#### PROVIDED MATERIAL:
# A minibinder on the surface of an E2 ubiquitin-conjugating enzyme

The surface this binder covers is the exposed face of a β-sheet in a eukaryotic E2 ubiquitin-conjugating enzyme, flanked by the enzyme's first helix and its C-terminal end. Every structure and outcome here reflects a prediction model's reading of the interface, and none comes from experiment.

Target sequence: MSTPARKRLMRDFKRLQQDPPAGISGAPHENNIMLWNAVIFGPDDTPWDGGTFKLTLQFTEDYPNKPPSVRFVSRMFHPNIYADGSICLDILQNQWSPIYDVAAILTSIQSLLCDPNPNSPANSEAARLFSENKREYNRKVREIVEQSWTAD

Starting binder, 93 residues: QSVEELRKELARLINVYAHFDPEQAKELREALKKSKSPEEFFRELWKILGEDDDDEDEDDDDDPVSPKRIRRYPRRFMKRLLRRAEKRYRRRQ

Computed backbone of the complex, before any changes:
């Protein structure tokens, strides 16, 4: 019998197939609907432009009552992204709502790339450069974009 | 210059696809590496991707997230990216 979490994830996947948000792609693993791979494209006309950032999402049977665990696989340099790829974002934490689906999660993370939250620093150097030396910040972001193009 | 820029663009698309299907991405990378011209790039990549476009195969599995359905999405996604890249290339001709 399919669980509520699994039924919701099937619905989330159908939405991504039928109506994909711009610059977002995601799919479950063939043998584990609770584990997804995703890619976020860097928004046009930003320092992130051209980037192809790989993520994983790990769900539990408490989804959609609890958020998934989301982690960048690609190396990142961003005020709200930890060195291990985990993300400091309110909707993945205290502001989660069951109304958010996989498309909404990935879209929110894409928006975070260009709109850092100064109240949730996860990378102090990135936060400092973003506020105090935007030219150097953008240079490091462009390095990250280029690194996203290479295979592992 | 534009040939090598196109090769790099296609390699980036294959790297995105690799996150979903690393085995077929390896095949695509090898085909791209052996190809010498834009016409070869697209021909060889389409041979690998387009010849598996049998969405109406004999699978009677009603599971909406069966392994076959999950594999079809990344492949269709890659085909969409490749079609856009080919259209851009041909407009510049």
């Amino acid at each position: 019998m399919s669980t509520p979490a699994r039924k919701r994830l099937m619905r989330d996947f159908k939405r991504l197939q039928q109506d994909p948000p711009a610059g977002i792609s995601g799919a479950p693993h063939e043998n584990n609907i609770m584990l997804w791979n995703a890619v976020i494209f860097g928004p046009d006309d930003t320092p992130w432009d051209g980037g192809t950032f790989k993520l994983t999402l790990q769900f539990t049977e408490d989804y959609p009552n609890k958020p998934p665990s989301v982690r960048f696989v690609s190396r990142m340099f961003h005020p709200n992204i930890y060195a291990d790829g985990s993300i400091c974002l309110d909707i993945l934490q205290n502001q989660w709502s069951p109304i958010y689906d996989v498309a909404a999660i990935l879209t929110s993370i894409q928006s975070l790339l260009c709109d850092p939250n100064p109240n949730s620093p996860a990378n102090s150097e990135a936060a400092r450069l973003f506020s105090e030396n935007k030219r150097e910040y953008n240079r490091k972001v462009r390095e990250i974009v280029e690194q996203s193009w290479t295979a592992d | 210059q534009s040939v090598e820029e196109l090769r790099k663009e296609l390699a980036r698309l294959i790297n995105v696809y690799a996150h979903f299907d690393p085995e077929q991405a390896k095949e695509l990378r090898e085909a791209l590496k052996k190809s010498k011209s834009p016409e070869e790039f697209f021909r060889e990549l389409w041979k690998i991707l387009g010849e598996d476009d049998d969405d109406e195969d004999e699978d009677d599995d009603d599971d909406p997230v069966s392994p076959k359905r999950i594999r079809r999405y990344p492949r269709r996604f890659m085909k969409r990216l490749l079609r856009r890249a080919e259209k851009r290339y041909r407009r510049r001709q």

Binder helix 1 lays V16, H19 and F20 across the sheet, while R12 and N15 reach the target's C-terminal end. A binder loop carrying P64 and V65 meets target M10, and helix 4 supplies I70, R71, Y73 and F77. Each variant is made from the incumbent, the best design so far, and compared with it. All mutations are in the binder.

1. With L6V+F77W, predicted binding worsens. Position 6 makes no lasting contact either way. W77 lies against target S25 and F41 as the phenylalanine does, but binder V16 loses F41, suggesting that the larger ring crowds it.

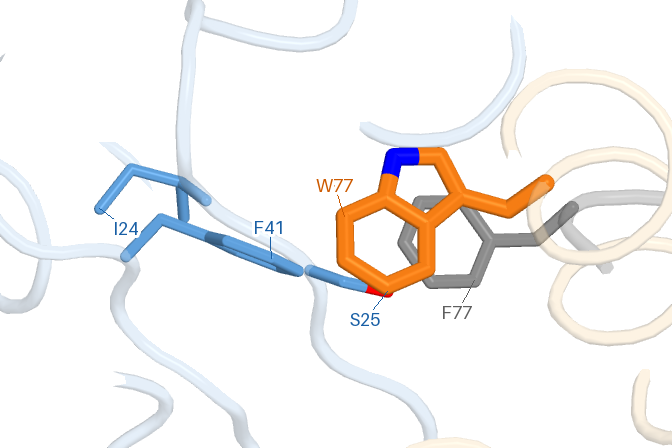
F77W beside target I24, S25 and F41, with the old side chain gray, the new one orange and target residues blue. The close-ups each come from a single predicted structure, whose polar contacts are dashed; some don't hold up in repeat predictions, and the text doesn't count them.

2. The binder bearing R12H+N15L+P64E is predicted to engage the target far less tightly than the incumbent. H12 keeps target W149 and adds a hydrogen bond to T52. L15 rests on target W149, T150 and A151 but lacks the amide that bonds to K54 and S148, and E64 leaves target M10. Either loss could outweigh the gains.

#### PROBLEM DETAILS:
Scan the material above for the word "enzyme". Copy each line where it occurs.

#### EXERCISE OUTPUT:
# A minibinder on the surface of an E2 ubiquitin-conjugating enzyme
The surface this binder covers is the exposed face of a β-sheet in a eukaryotic E2 ubiquitin-conjugating enzyme, flanked by the enzyme's first helix and its C-terminal end. Every structure and outcome here reflects a prediction model's reading of the interface, and none comes from experiment.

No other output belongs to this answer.